● Exercise material
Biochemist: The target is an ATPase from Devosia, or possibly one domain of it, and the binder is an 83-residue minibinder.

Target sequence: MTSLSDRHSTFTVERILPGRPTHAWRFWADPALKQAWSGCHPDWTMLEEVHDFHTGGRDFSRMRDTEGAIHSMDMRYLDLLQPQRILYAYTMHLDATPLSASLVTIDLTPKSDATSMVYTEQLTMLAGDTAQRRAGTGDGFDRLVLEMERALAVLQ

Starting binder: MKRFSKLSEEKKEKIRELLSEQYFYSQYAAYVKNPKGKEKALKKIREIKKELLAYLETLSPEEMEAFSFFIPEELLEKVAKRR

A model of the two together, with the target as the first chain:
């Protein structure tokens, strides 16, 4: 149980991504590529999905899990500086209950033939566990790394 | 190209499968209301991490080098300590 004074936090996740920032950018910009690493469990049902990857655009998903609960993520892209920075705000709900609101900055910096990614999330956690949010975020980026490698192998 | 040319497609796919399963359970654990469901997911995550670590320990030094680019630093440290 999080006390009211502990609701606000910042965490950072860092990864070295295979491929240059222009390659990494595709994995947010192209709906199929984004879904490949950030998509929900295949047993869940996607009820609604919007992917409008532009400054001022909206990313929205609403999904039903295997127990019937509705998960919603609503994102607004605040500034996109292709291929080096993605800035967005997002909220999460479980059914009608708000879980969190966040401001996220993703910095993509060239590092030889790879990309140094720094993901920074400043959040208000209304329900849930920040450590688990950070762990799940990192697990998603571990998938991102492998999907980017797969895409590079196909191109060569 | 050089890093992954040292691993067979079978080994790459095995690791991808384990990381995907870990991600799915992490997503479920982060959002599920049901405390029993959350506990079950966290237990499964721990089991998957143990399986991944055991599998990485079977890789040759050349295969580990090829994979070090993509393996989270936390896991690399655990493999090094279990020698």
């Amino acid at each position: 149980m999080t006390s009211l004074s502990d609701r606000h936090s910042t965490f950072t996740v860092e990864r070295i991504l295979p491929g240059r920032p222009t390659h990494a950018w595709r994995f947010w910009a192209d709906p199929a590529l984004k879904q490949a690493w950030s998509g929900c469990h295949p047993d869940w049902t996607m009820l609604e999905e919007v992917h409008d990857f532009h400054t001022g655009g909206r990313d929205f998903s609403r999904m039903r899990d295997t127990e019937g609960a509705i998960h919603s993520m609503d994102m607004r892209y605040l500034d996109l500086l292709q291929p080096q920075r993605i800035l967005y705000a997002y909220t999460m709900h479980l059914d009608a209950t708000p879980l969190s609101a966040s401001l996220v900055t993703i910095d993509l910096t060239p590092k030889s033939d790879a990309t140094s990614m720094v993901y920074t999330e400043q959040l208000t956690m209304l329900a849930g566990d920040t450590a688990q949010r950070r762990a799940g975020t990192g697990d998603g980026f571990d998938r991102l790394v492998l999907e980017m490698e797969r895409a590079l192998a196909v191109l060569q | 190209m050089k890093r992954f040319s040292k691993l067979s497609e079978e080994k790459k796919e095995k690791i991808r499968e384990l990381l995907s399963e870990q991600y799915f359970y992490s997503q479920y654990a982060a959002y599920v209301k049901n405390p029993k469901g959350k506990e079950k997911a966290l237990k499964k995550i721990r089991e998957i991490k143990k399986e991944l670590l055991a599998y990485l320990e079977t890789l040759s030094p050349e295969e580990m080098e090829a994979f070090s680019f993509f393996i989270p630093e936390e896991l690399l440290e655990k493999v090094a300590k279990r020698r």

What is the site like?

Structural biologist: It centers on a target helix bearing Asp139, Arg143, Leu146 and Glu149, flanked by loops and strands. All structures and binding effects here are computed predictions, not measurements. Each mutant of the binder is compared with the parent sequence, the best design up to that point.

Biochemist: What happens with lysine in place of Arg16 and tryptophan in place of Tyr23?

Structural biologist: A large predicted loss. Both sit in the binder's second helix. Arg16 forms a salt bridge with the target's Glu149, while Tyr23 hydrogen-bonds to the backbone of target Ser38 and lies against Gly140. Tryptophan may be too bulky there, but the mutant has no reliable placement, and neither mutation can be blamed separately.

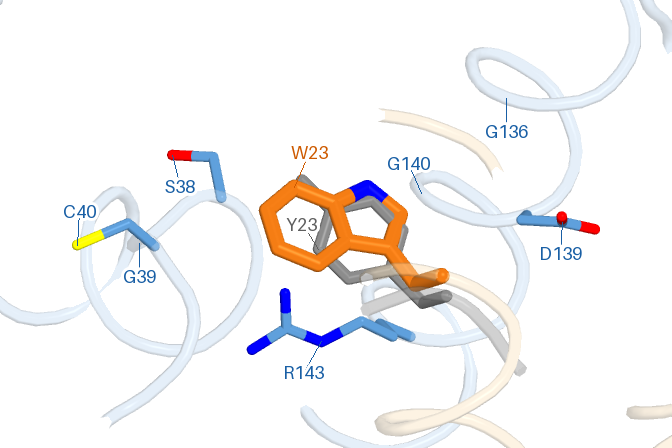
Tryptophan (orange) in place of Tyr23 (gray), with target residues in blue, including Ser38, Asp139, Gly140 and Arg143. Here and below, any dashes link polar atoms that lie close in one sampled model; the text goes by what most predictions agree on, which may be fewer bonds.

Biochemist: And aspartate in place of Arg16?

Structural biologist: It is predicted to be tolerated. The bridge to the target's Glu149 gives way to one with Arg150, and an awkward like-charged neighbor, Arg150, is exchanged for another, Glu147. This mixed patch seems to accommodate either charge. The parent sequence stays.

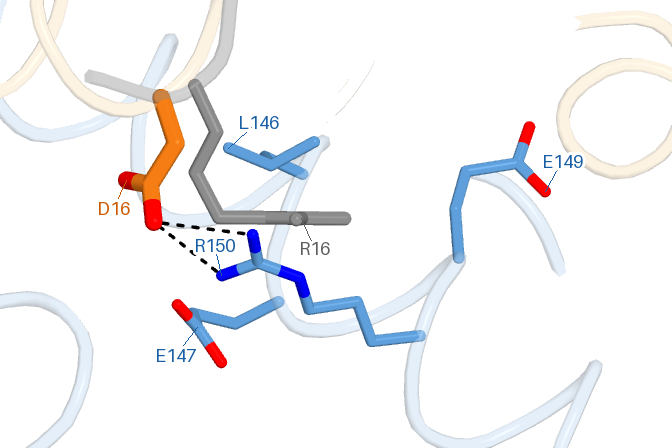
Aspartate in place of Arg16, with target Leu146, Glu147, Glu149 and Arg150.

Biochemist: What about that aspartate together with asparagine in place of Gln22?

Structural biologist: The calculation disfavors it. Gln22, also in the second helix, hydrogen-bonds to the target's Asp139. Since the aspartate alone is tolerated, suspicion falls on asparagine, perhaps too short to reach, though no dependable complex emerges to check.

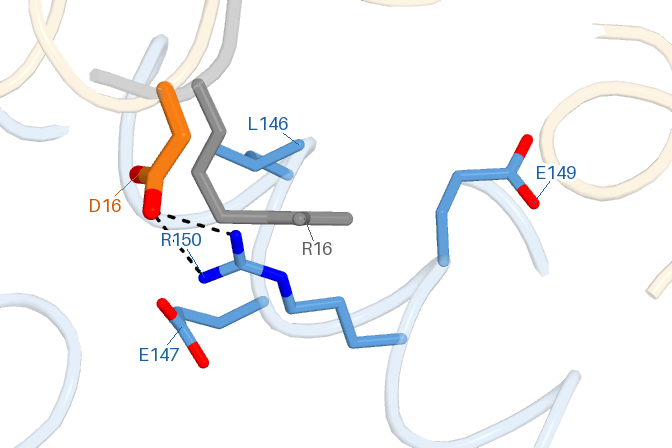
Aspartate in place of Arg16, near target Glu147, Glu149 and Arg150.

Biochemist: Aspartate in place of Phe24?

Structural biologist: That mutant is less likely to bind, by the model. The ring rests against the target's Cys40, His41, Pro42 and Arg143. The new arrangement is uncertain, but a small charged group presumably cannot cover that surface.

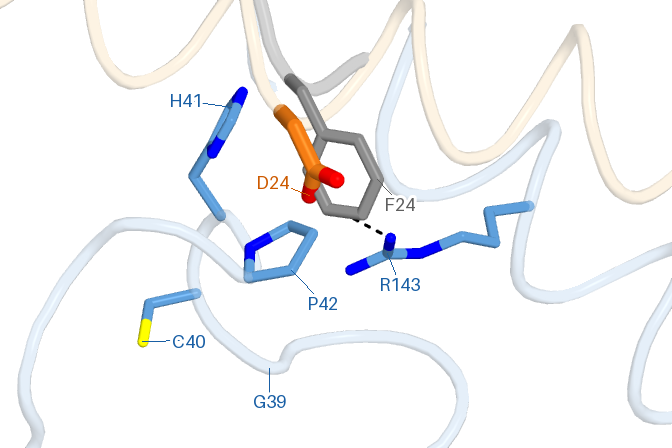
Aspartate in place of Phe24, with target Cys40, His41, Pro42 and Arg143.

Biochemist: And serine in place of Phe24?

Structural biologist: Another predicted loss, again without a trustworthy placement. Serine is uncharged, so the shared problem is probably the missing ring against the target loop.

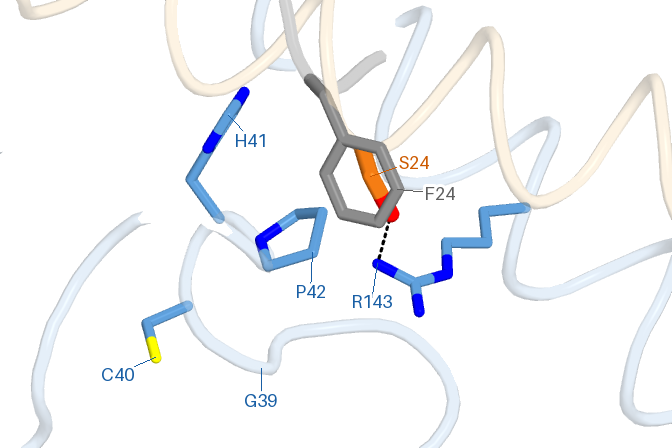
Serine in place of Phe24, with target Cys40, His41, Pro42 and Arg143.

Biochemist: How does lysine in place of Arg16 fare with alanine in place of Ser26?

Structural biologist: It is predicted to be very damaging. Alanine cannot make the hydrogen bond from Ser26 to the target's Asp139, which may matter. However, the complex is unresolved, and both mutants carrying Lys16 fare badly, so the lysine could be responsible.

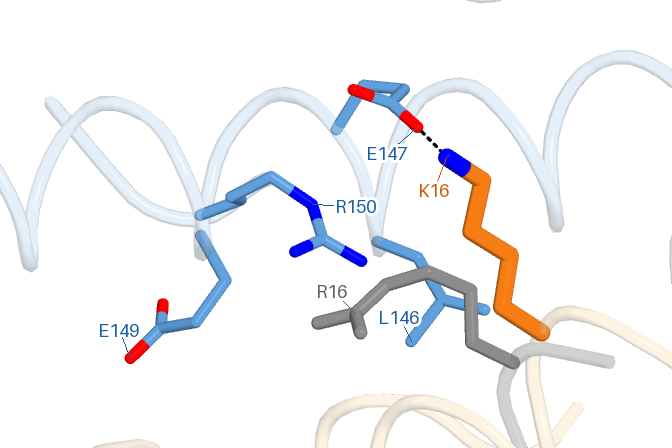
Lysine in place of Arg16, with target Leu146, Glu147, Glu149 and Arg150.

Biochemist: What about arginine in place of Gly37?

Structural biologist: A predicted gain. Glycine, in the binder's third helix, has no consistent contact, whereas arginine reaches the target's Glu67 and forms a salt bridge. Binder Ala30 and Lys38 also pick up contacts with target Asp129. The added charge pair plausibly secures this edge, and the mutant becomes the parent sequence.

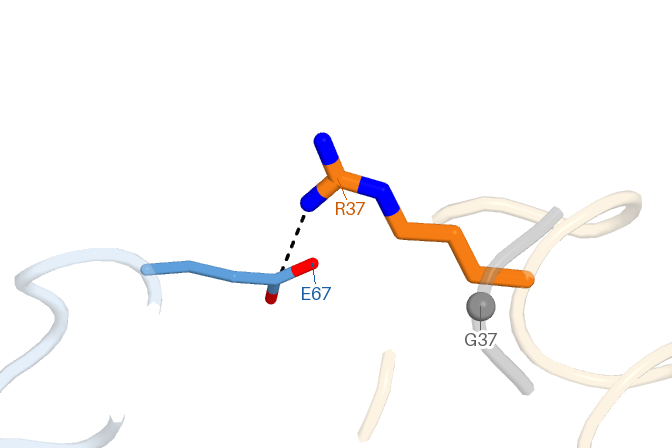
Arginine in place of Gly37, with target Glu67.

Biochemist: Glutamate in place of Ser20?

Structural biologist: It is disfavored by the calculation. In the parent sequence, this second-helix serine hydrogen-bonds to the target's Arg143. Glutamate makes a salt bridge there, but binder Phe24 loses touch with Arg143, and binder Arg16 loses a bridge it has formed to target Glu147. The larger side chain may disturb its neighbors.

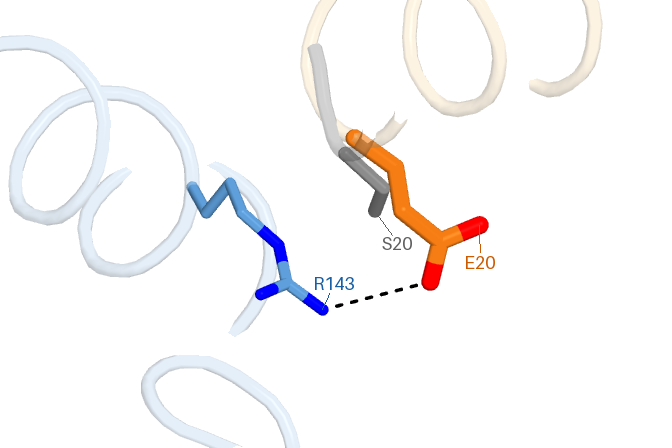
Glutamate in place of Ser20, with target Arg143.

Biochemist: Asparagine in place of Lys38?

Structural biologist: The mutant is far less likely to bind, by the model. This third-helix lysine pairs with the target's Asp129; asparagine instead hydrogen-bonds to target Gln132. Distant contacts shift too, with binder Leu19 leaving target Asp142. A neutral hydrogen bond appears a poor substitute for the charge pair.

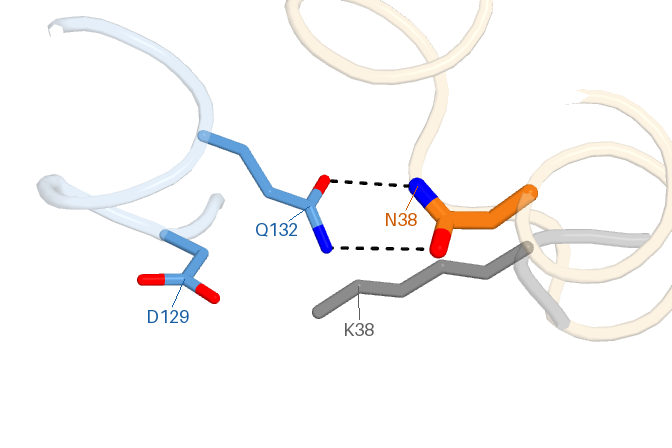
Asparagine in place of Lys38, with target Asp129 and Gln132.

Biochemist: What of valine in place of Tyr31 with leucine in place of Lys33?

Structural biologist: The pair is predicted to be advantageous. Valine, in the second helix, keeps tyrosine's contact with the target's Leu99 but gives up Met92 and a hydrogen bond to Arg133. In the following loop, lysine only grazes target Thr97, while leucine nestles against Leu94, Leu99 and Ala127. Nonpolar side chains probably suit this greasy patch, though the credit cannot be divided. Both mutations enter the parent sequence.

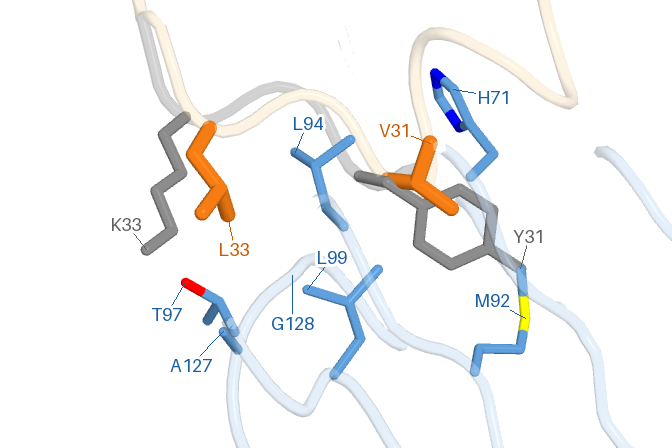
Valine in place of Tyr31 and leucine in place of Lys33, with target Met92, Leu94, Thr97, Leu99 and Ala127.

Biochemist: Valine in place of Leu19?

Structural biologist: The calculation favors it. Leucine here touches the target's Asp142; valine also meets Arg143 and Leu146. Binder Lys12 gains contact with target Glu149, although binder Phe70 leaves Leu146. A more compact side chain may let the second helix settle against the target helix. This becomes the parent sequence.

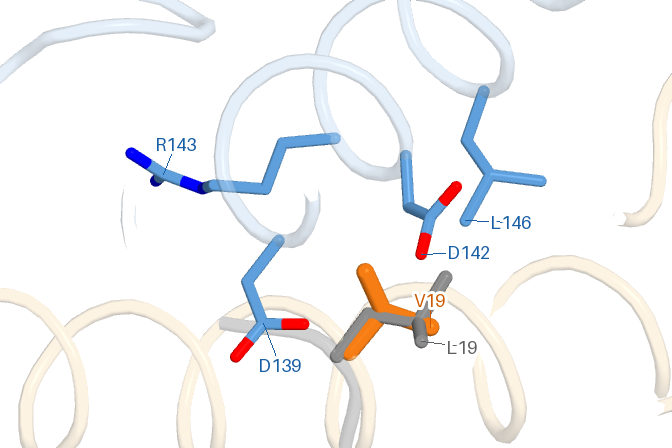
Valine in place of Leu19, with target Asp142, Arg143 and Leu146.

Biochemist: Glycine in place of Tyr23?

● Task objective
Taking the listing above as the source, transcribe only the lines starting at the line with "Biochemist: Valine in place of Leu19?" and going through the line with "Structural biologist: The calculation favors", unaltered and with both ends included.

● Output for this exercise
Biochemist: Valine in place of Leu19?

Structural biologist: The calculation favors it. Leucine here touches the target's Asp142; valine also meets Arg143 and Leu146. Binder Lys12 gains contact with target Glu149, although binder Phe70 leaves Leu146. A more compact side chain may let the second helix settle against the target helix. This becomes the parent sequence.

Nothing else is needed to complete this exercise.